» **AIM OF THE TASK**:
Search the listing for the word "sequence". Copy every line where it is found.

*** INPUT FOR THIS TASK ***

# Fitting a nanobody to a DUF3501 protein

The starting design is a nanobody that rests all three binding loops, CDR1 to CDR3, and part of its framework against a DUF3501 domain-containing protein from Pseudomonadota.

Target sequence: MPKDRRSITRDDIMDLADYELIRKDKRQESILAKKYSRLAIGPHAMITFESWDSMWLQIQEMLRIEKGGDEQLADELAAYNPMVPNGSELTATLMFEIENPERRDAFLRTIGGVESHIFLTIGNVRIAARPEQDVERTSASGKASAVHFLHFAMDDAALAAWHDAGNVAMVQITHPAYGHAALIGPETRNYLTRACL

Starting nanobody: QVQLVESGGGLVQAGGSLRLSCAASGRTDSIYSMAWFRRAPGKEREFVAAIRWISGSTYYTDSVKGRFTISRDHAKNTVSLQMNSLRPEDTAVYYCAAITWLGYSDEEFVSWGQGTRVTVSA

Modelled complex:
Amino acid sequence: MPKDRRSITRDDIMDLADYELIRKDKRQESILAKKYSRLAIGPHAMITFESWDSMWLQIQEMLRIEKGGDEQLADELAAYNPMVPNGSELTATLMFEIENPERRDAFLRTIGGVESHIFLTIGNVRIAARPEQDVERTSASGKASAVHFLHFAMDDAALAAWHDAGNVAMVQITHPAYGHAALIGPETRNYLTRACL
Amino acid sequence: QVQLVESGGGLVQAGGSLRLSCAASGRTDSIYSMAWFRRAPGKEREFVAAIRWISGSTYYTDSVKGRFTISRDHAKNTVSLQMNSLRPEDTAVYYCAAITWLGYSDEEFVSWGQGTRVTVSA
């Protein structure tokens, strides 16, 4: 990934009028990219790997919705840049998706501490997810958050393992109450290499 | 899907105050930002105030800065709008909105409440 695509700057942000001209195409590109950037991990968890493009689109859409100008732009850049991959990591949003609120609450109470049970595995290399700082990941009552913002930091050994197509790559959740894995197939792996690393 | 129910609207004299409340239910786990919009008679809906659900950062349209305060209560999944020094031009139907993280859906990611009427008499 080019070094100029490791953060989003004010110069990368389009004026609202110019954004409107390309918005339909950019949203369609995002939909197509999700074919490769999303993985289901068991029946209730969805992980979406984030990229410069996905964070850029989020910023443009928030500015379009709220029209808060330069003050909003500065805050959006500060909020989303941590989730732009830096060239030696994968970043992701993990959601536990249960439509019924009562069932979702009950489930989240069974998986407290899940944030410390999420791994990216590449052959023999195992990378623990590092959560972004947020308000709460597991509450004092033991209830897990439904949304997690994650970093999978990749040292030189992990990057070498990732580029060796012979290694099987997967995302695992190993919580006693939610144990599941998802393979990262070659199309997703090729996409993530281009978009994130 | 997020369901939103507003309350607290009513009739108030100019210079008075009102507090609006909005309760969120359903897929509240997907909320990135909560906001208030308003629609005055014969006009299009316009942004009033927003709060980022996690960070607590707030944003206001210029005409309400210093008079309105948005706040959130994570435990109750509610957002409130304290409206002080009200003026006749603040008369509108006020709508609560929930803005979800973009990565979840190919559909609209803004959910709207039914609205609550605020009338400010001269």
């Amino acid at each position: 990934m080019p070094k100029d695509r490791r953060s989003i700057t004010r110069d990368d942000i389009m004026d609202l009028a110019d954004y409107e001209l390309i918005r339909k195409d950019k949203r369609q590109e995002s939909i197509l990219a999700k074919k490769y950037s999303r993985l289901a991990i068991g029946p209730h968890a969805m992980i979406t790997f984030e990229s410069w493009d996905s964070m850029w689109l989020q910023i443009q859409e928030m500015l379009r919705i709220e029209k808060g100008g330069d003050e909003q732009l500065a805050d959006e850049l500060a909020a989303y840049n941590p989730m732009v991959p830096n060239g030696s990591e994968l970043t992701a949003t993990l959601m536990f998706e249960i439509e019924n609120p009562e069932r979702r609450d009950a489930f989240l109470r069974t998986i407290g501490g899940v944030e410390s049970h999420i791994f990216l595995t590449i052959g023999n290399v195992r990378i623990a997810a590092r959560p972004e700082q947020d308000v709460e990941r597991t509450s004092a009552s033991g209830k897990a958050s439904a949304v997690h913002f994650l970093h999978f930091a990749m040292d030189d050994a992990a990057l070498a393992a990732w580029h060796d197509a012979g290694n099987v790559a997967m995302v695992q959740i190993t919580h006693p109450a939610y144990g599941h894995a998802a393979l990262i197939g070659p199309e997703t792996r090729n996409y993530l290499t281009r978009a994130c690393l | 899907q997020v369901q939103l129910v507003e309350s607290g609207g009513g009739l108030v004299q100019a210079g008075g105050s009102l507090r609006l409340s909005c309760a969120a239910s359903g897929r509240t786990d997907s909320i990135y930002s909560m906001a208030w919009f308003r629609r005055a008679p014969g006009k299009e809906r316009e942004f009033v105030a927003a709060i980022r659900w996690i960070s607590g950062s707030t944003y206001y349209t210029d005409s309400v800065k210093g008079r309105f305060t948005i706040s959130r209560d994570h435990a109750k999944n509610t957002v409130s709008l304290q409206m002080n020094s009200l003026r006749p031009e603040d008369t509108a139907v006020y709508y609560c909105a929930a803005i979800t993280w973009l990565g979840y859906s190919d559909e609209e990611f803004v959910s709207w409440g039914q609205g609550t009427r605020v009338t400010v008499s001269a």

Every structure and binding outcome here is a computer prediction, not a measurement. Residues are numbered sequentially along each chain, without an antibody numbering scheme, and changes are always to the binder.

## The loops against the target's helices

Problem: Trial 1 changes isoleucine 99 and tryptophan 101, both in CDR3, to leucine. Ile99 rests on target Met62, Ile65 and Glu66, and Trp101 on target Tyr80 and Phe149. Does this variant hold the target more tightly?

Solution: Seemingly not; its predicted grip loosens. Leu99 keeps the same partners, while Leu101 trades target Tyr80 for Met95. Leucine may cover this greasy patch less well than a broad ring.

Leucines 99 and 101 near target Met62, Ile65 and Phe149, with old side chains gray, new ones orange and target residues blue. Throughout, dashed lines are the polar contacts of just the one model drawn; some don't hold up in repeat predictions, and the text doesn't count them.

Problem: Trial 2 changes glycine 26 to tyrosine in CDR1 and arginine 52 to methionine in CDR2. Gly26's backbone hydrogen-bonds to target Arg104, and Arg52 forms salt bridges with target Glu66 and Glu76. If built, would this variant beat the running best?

*** End of INPUT FOR THIS TASK ***

» **OUTPUT BELOW**:
Target sequence: MPKDRRSITRDDIMDLADYELIRKDKRQESILAKKYSRLAIGPHAMITFESWDSMWLQIQEMLRIEKGGDEQLADELAAYNPMVPNGSELTATLMFEIENPERRDAFLRTIGGVESHIFLTIGNVRIAARPEQDVERTSASGKASAVHFLHFAMDDAALAAWHDAGNVAMVQITHPAYGHAALIGPETRNYLTRACL
Amino acid sequence: MPKDRRSITRDDIMDLADYELIRKDKRQESILAKKYSRLAIGPHAMITFESWDSMWLQIQEMLRIEKGGDEQLADELAAYNPMVPNGSELTATLMFEIENPERRDAFLRTIGGVESHIFLTIGNVRIAARPEQDVERTSASGKASAVHFLHFAMDDAALAAWHDAGNVAMVQITHPAYGHAALIGPETRNYLTRACL
Amino acid sequence: QVQLVESGGGLVQAGGSLRLSCAASGRTDSIYSMAWFRRAPGKEREFVAAIRWISGSTYYTDSVKGRFTISRDHAKNTVSLQMNSLRPEDTAVYYCAAITWLGYSDEEFVSWGQGTRVTVSA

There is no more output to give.